Crime scene investigators collect evidence from the pavement as police respond to an attack on campus at Ohio State University, Monday, Nov. 28, 2016, in Columbus, Ohio. (AP Photo/John Minchillo)
Crime scene investigators collect evidence from the pavement as police respond to an attack on campus at Ohio State University, Monday, Nov. 28, 2016, in Columbus, Ohio. (AP Photo/John Minchillo)

University police chief Craig Stone said it was fortunate the officer had gone to investigate the gas leak, which helped position him to respond to the attack so quickly.

Eleven people were hurt in the attack and police are investigating whether it was terror-related. The FBI has also joined the investigation.

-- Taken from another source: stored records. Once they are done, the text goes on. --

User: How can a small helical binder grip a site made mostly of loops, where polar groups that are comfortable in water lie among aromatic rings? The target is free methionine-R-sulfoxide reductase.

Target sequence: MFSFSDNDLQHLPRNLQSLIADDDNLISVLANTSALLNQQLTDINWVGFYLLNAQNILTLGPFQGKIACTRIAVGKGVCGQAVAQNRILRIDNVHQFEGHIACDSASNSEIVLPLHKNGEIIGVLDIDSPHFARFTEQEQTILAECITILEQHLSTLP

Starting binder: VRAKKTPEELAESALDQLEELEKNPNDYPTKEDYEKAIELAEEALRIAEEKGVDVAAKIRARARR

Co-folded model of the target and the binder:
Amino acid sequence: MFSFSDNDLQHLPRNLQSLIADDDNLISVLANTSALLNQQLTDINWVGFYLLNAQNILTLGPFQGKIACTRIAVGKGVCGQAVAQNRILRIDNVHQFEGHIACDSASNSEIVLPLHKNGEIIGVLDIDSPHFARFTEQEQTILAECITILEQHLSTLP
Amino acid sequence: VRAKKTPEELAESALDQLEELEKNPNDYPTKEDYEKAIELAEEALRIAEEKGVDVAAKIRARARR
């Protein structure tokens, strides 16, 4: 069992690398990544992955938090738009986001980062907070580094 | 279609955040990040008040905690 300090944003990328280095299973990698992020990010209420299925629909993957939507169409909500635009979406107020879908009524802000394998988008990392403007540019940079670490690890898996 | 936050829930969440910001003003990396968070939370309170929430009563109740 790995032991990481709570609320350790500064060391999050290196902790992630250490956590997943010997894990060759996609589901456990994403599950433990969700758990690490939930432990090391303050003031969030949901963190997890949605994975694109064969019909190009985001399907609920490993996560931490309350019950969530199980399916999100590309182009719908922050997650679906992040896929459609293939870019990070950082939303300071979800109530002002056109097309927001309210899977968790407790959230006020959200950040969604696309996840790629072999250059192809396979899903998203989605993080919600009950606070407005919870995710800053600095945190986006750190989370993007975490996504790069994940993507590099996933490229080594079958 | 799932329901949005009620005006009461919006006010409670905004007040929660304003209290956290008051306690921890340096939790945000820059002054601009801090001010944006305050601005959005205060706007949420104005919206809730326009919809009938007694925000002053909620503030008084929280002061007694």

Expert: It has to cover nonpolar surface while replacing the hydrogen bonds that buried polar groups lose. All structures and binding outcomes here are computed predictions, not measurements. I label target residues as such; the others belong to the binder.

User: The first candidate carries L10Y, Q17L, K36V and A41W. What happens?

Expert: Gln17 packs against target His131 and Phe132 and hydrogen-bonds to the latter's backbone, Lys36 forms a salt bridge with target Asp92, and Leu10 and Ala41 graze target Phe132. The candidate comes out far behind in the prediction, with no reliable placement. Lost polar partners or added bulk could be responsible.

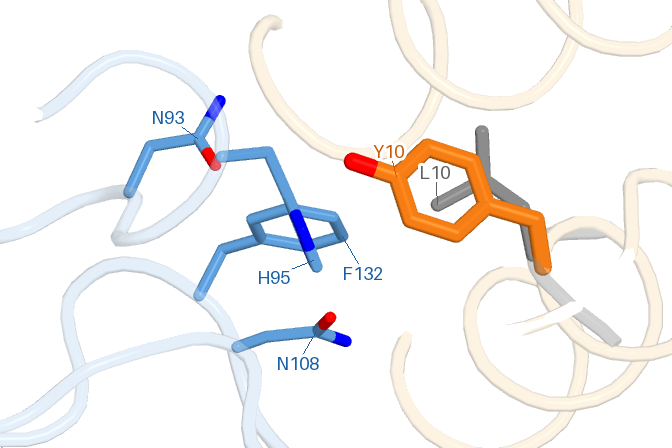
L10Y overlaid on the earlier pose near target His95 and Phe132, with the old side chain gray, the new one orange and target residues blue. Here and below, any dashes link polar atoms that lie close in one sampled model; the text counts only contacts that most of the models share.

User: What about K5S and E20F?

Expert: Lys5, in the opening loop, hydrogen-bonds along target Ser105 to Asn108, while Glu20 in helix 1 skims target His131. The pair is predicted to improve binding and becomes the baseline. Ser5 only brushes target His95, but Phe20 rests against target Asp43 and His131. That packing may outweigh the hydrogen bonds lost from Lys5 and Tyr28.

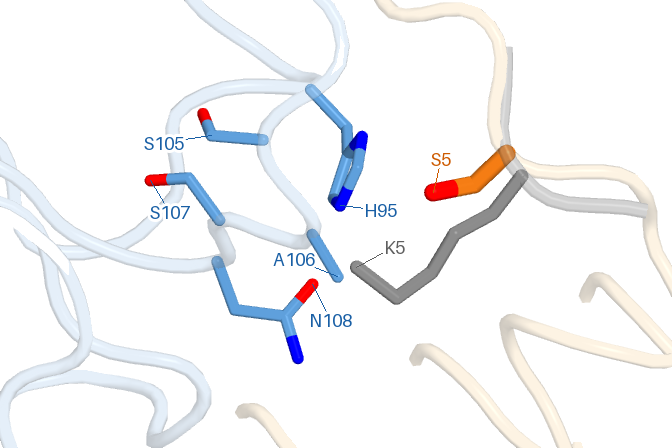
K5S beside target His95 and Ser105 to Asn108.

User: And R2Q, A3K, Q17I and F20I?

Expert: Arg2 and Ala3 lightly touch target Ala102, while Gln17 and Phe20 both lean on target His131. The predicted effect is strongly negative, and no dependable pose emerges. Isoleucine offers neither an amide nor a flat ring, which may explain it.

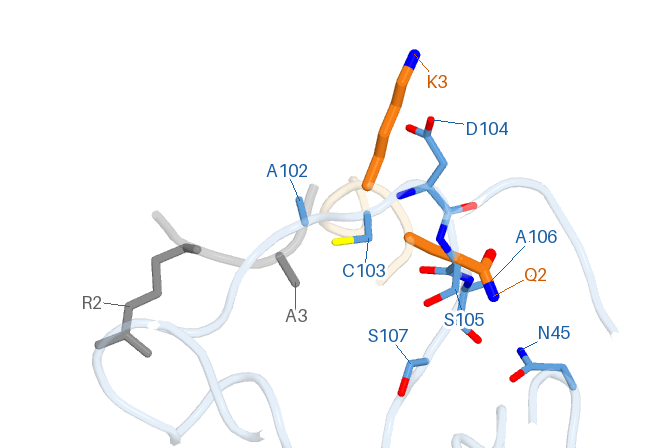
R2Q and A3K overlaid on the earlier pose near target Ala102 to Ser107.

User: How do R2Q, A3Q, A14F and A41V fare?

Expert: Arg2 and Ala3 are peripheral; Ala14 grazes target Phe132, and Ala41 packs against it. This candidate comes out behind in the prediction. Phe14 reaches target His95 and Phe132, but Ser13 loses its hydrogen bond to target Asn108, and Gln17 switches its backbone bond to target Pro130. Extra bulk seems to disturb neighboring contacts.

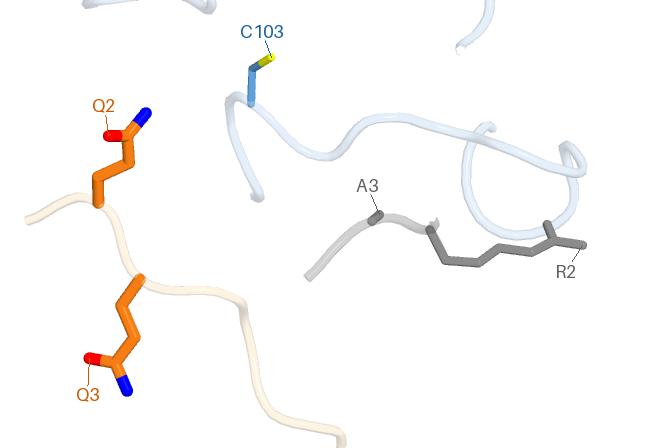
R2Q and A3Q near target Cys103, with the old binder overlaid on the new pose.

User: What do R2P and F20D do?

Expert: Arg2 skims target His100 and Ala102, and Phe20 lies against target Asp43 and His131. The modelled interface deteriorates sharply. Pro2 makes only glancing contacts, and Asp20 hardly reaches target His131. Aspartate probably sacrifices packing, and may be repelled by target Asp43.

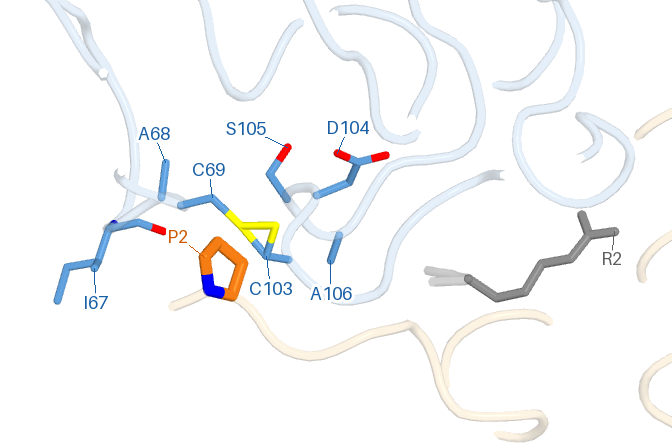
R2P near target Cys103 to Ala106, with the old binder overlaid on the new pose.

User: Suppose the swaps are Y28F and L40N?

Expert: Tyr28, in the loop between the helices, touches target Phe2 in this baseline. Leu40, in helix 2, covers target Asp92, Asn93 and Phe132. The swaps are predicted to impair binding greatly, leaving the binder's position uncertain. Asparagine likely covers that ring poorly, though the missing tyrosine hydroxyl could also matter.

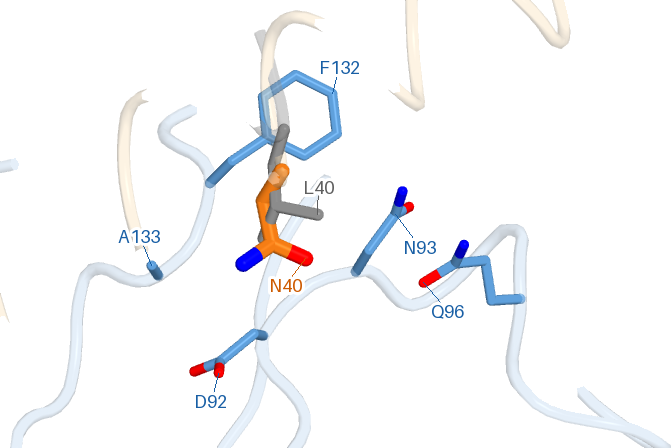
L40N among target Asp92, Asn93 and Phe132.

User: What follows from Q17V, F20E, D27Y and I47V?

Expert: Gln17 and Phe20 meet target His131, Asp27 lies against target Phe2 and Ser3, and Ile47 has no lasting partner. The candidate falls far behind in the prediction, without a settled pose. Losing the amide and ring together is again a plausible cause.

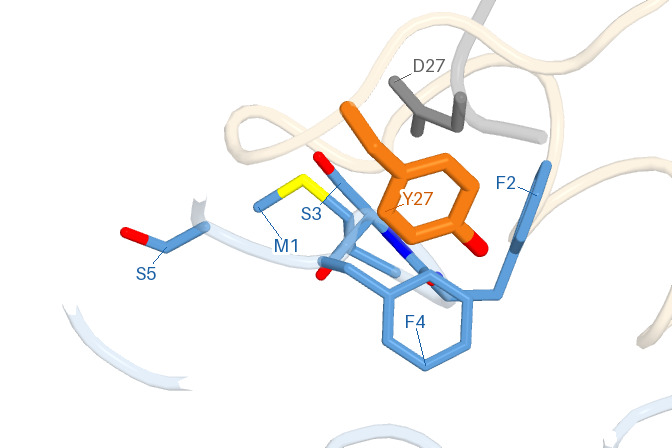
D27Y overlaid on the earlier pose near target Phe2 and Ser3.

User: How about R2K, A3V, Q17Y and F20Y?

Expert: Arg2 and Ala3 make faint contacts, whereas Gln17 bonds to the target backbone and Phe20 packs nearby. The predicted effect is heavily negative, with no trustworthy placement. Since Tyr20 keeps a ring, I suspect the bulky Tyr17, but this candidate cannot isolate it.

In recent months law enforcement chiefs have raised concerns about online extremist propaganda that encourages knife and car attacks, which are easier to pull off than bombings.

The Islamic State group has urged sympathisers online to carry out attacks in their home countries with whatever weapons are available to them.

Somalian-born Artan was a legal permanent US resident, according to a US official.

Officer Horujko, who has been placed on administrative leave during the investigation, appears to be an avid runner, with several half-marathons under his belt, according to online race results.

Ohio governor John Kasich praised the speed with which he and other officers acted, describing their action as "an unbelievable, amazing and outstanding and heroic performance on the part of our first responders".

Columbus police chief Kim Jacobs, asked whether authorities were considering the possibility it was a terrorist act, said: "I think we have to consider that it is."

California congressman Adam Schiff, the top Democrat on the House of Representatives' Intelligence Committee, said the bloodshed "bears all of the hallmarks of a terror attack carried out by someone who may have been self-radicalised".

"Here in the United States, our most immediate threat still comes from lone attackers that are not only capable of unleashing great harm but are also extremely difficult, and in some cases, virtually impossible to identify or interdict," he said.

Republican vice president-elect Mike Pence called the episode "a tragic attack" and said "our prayers are with them all".

Ohio State's student newspaper, The Lantern, ran an interview in August with a student named Abdul Razak Artan, who identified himself as a Muslim and a third-year logistics management student who transferred from Columbus State in the autumn.

He said he was looking for a place to pray openly and worried how he would be received.

"I was kind of scared with everything going on in the media. I'm a Muslim, it's not what media portrays me to be," he told the newspaper.

"If people look at me, a Muslim praying, I don't know what they're going to think, what's going to happen. But I don't blame them. It's the media that put that picture in their heads."